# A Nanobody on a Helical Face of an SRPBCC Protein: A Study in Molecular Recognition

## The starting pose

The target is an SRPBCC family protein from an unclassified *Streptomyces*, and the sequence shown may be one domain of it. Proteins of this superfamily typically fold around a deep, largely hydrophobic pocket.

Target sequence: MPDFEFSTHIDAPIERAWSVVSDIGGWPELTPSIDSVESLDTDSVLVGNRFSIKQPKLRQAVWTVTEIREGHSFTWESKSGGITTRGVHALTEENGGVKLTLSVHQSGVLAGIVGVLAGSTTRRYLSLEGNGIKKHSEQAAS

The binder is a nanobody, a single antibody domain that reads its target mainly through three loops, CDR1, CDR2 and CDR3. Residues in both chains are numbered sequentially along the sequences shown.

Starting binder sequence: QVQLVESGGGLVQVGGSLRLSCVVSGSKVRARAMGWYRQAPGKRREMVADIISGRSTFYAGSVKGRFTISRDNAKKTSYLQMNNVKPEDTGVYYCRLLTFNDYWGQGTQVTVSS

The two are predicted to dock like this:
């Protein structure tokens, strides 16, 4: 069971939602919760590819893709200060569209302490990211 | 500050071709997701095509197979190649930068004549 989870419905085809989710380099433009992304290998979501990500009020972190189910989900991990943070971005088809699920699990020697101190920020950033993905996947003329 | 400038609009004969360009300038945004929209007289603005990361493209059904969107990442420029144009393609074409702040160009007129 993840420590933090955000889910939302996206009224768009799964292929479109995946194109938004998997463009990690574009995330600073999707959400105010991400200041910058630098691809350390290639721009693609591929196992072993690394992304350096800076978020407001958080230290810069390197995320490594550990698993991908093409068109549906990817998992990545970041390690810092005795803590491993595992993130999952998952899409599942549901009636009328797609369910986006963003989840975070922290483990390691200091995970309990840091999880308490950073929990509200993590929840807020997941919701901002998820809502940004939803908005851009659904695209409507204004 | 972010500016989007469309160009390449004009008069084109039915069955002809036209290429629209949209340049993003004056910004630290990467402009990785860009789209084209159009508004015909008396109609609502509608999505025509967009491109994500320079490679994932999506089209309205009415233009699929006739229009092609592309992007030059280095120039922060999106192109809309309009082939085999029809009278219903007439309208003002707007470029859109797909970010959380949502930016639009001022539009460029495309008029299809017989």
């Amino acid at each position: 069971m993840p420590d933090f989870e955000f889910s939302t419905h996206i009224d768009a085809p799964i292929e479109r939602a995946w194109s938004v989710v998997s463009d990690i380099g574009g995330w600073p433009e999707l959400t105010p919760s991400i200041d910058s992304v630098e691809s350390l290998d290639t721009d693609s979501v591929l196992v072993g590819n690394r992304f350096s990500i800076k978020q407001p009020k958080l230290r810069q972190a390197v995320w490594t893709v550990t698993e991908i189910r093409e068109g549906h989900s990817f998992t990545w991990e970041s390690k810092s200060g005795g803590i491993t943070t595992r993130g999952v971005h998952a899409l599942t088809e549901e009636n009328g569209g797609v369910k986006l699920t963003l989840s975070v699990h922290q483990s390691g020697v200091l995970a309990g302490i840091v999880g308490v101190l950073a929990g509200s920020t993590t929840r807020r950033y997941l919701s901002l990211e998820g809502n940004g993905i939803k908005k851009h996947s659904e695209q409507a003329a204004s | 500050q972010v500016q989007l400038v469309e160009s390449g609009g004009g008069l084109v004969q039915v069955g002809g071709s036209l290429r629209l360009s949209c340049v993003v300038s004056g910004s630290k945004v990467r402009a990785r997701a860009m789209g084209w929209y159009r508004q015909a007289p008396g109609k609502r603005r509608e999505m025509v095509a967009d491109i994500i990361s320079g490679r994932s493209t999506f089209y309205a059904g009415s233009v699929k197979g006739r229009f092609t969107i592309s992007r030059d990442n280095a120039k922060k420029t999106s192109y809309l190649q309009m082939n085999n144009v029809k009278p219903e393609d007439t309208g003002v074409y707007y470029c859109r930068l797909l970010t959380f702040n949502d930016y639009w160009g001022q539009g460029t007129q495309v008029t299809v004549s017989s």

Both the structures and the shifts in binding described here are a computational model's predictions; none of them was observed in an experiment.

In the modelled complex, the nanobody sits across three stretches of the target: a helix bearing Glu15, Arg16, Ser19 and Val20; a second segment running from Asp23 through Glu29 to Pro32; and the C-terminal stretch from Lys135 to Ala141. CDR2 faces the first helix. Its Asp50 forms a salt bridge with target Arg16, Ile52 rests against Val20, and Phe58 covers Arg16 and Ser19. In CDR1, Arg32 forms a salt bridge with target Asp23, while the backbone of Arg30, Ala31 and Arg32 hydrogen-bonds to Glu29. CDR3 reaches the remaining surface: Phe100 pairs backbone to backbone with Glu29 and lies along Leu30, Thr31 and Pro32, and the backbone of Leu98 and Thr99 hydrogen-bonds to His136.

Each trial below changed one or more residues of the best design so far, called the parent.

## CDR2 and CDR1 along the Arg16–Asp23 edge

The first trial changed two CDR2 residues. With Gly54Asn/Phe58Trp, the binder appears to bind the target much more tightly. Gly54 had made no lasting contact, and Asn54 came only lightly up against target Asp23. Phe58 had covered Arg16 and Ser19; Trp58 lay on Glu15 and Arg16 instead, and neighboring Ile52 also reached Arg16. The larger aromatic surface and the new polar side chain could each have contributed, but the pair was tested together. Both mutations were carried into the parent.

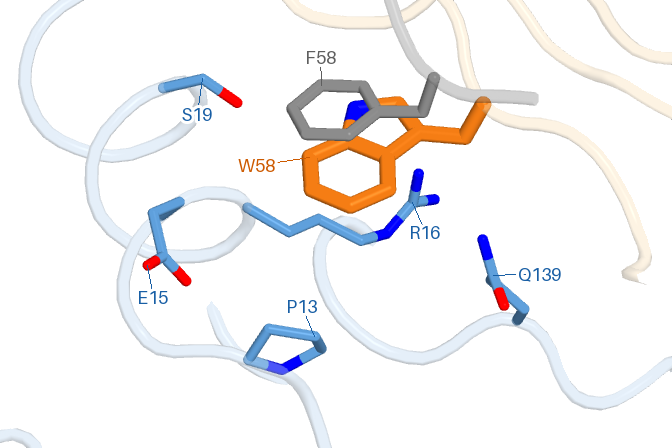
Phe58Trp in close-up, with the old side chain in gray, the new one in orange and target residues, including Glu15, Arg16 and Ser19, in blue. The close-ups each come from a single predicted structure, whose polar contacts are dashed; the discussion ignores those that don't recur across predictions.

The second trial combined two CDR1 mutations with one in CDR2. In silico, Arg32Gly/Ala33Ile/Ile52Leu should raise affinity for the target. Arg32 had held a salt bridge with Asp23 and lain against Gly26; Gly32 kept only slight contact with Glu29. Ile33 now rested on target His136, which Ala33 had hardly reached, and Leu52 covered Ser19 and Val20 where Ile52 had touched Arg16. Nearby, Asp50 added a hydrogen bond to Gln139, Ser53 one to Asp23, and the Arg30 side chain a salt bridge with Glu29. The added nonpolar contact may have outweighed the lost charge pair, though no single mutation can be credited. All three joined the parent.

────

* **What needs to be done**
Your task is to restate, word for word, only those lines above that fall between the line holding "Both the structures" and the line holding "## CDR2 and CDR1 along the Arg16–Asp23 edge", inclusive.

* **Expected answer**
Both the structures and the shifts in binding described here are a computational model's predictions; none of them was observed in an experiment.

In the modelled complex, the nanobody sits across three stretches of the target: a helix bearing Glu15, Arg16, Ser19 and Val20; a second segment running from Asp23 through Glu29 to Pro32; and the C-terminal stretch from Lys135 to Ala141. CDR2 faces the first helix. Its Asp50 forms a salt bridge with target Arg16, Ile52 rests against Val20, and Phe58 covers Arg16 and Ser19. In CDR1, Arg32 forms a salt bridge with target Asp23, while the backbone of Arg30, Ala31 and Arg32 hydrogen-bonds to Glu29. CDR3 reaches the remaining surface: Phe100 pairs backbone to backbone with Glu29 and lies along Leu30, Thr31 and Pro32, and the backbone of Leu98 and Thr99 hydrogen-bonds to His136.

Each trial below changed one or more residues of the best design so far, called the parent.

## CDR2 and CDR1 along the Arg16–Asp23 edge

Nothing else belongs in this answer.